Gina Miller mounted a successful legal challenge to prevent Theresa May from triggering Brexit without Parliament’s approval and won! Now that’s how it’s done.
What was Gina’s argument?
Gina argued that it would be unlawful for the Government to trigger Article 50 without MPs approval – she claimed that it would go against the letter of the law and the sovereignty of Parliament.
She told Sky News, “This is in no way to obstruct the Government’s timetable for Brexit. There is a legal process that needs to be followed to ensure certainty. You can’t have on one hand, Parliamentary sovereignty being won back, and at the very same time ignore it. This is much much more fundamental than that”.
Let’s look at the timeline which ultimately lead to her victory.
Year 2016
In June 2016, after the United Kingdom European Union membership referendum, Miller privately engaged the law firm Mishcon de Reya to challenge the authority of the British Government to invoke Article 50 of the Treaty on European Union using prerogative powers, arguing that only Parliament can take away rights that Parliament has granted. Followed which on 3rd, November 2016, the High Court of Justice ruled that Parliament had to legislate before the Government could invoke Article 50.
Miller said outside the High Court: “The judgment, I hope – when it’s read by the Government and they contemplate the full judgment – that they will make the wise decision of not appealing but pressing forward and having a proper debate in our sovereign Parliament, our mother of parliaments that we are so admired for all over the world”.
She further claimed it was not the idea of Brexit that filled her with dread but the idea of an unchallenged, unanswerable government taking “us” back to 1610, “and ripping a hole through our democratic structures”. Despite the fact that her actions were an attempt to defeat the result of a democratic vote.
The Government’s appeal to the Supreme Court was heard in December 2016. When closing the hearing, the Court President said that the appeal raised important constitutional issues, and the Justices would take time to give full consideration to the many arguments presented to them, orally and in writing, and they would do their best to resolve the case as quickly as possible. When the Supreme Court delivered judgment in January 2017, it upheld the High Court ruling by a majority of 8–3. Article 50 was subsequently ‘triggered’ by Theresa May on 29 March 2017.
None of this came easy to Gina. The legal challenge met with a “torrent” of abuse from some of those supporting Brexit, including racial abuse and death threats.
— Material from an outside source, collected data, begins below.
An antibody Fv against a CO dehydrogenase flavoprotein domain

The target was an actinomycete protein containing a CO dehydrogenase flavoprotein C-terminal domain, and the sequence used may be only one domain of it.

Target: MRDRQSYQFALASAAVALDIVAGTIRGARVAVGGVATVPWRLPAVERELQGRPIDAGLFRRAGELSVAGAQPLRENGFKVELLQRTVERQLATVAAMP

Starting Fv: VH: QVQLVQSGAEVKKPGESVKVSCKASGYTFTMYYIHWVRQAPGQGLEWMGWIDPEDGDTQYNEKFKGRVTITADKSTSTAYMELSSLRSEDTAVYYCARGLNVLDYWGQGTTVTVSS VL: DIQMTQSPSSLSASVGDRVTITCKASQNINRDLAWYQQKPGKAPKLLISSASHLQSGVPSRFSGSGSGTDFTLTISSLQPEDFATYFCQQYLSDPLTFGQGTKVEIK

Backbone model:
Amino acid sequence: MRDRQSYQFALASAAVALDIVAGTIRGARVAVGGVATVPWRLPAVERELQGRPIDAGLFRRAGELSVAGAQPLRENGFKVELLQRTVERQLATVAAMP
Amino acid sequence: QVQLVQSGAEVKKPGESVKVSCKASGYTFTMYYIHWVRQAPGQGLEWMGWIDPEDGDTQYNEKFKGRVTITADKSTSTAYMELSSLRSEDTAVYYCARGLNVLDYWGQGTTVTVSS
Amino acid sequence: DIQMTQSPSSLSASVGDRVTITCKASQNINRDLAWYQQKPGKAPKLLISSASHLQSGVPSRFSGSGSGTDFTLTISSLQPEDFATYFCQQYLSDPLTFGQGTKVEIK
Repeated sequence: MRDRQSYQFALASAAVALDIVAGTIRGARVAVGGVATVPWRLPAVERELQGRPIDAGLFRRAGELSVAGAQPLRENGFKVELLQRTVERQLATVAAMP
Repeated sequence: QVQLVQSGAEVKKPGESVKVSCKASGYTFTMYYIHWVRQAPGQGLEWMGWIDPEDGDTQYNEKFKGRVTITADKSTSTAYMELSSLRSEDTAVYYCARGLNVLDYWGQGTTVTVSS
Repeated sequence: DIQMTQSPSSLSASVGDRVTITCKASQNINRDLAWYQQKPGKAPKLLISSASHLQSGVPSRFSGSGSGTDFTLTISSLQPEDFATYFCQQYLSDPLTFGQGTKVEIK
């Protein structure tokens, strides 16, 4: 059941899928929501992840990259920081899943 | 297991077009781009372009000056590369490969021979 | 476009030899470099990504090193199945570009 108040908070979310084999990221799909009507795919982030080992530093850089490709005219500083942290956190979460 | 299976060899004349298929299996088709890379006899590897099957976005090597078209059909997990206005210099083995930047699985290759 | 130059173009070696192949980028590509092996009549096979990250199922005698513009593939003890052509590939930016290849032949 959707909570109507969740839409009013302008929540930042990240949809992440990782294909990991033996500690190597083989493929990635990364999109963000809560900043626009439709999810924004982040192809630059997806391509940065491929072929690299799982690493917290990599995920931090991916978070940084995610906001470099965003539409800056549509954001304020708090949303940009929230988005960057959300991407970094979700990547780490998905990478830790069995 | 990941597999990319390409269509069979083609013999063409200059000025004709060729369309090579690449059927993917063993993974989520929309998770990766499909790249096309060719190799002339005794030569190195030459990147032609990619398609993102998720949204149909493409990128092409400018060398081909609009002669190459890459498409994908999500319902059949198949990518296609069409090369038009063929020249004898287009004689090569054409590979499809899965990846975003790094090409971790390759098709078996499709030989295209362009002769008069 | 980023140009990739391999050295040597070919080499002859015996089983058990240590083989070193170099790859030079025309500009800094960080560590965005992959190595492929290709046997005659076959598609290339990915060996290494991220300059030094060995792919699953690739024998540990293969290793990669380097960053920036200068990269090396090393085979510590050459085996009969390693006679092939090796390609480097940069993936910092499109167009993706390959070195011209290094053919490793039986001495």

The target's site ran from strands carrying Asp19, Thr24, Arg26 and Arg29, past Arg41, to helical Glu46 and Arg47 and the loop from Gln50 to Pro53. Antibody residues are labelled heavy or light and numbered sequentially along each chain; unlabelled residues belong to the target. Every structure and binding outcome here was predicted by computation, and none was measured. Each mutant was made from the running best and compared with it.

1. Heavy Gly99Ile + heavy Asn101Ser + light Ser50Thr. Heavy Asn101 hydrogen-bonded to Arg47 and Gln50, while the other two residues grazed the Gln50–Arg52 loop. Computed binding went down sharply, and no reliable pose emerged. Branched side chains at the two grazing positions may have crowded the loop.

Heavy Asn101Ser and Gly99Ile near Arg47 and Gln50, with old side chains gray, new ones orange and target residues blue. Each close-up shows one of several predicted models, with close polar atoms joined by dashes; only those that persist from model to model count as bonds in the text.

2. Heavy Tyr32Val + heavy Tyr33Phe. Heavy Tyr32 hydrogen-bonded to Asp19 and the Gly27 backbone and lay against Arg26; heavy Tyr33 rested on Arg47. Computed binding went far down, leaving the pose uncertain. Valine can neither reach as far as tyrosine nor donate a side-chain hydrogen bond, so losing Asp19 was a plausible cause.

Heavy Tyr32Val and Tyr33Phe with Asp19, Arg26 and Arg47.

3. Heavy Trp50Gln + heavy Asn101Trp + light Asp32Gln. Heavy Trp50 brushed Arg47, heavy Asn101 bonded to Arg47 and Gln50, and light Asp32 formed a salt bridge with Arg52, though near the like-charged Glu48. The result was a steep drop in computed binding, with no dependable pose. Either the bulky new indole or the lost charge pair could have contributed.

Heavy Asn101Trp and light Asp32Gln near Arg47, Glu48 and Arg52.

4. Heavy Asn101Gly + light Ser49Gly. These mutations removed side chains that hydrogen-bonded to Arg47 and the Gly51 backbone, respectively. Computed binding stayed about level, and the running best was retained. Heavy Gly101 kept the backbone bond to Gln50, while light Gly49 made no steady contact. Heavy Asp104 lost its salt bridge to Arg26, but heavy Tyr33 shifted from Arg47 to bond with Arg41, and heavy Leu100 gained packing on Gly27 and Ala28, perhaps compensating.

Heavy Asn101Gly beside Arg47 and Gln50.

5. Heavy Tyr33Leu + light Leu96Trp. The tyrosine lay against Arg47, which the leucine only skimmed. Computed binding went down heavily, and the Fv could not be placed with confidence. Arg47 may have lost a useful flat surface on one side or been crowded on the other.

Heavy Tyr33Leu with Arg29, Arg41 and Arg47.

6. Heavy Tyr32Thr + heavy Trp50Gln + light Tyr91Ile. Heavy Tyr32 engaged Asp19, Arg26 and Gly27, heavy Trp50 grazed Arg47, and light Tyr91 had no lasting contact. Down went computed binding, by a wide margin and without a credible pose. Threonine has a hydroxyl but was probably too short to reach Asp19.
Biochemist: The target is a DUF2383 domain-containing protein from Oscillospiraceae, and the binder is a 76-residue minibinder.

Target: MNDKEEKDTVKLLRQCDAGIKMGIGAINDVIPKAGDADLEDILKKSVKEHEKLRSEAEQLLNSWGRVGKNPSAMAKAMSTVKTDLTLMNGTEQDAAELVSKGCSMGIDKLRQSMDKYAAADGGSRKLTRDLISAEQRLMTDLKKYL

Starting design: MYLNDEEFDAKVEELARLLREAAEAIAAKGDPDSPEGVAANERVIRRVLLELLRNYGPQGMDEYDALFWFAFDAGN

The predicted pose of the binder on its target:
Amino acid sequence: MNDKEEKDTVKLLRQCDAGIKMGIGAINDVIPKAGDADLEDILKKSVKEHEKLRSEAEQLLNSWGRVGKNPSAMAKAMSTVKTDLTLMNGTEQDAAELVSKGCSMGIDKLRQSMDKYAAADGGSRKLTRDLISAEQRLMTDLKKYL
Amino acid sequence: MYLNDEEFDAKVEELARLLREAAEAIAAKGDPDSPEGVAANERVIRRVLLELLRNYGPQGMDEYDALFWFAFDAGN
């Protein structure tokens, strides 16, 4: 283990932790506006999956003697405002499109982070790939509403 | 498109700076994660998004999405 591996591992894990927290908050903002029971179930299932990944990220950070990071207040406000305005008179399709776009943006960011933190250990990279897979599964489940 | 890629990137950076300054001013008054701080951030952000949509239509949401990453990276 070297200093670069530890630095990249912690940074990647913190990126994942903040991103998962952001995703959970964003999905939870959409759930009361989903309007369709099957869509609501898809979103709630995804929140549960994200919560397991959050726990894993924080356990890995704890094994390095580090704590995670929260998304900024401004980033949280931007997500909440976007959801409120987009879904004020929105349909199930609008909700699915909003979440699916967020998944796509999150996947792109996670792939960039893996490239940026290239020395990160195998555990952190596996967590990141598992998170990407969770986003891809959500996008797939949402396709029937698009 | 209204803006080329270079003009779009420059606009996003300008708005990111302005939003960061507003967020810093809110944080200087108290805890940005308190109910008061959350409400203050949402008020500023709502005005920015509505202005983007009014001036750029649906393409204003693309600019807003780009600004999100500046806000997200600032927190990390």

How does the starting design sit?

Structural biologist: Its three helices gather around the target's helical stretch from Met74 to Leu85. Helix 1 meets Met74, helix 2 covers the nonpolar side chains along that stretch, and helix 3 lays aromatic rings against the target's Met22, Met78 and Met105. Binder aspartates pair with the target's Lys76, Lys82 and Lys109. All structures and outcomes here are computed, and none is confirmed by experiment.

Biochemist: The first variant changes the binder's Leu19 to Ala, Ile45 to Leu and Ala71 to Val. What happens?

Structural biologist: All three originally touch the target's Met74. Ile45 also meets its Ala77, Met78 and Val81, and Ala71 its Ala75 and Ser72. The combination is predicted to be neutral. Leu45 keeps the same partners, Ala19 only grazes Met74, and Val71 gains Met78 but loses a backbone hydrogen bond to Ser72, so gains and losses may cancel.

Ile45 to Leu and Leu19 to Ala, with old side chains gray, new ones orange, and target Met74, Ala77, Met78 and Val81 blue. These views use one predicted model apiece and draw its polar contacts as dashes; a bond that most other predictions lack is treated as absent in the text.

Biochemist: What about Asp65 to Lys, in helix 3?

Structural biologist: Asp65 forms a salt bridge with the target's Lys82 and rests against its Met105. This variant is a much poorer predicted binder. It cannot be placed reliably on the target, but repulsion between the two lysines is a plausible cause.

In the two days following the judges’ decision, more than 79,000 tweets mentioned her account, of which about 13 per cent were hostile. Many referred to her as a traitor and mentioned her perceived “foreign-ness”. Moreover, Miller’s solicitor, Mishcon de Reya, was also subjected to abuse as a result of its involvement in the case, and Brexit supporters mounted a protest outside the firm’s offices.
Year 2017
Miller organised a crowdfunding campaign to back candidates opposed to a ‘hard Brexit’ in the 2017 general election. As of 21 April 2017, the campaign had raised over £300,000. On 26 April 2017, Miller launched the Best for Britain campaign at the Institute of Contemporary Arts in London. The campaign called for a tactical vote to ensure MPs elected would make the final vote on the Brexit deal a real one and encouraged young people to vote. She stated publicly that she personally would vote Liberal Democrat for the first time, having previously been a Labour supporter.
She also launched a legal challenge against the Conservative–DUP agreement, the confidence-and-supply agreement secured by Theresa May’s government in the aftermath of the election.
Year 2018 – the year of success
Last week when after the court ruled that members of parliament must be given a say in the process of leaving the EU. Miller said in a statement that, “this result today is about all of us: our United Kingdom and our futures”.
She added that, “it is not about how any of us voted – each of us voted to do what we believed was the right thing for our country”.
Miller revealed that she was “physically sick” on the night of EU referendum as 17.4 million voted leave, but by the next morning she was already planning to take on the government to ensure that the Prime minister could not invoke Article 50 without a vote in Parliament.
Miller has always been a strong philanthropist looking to provide equality in this world of inequality and justice. Despite receiving death threats and having been accused of being a ‘foreign-born immigrant’ trying to ‘subvert’ democracy, Miller vowed not to let the Brexit bullies win. Proving that “a strong woman stands up for herself. A stronger woman stands up for everybody else.”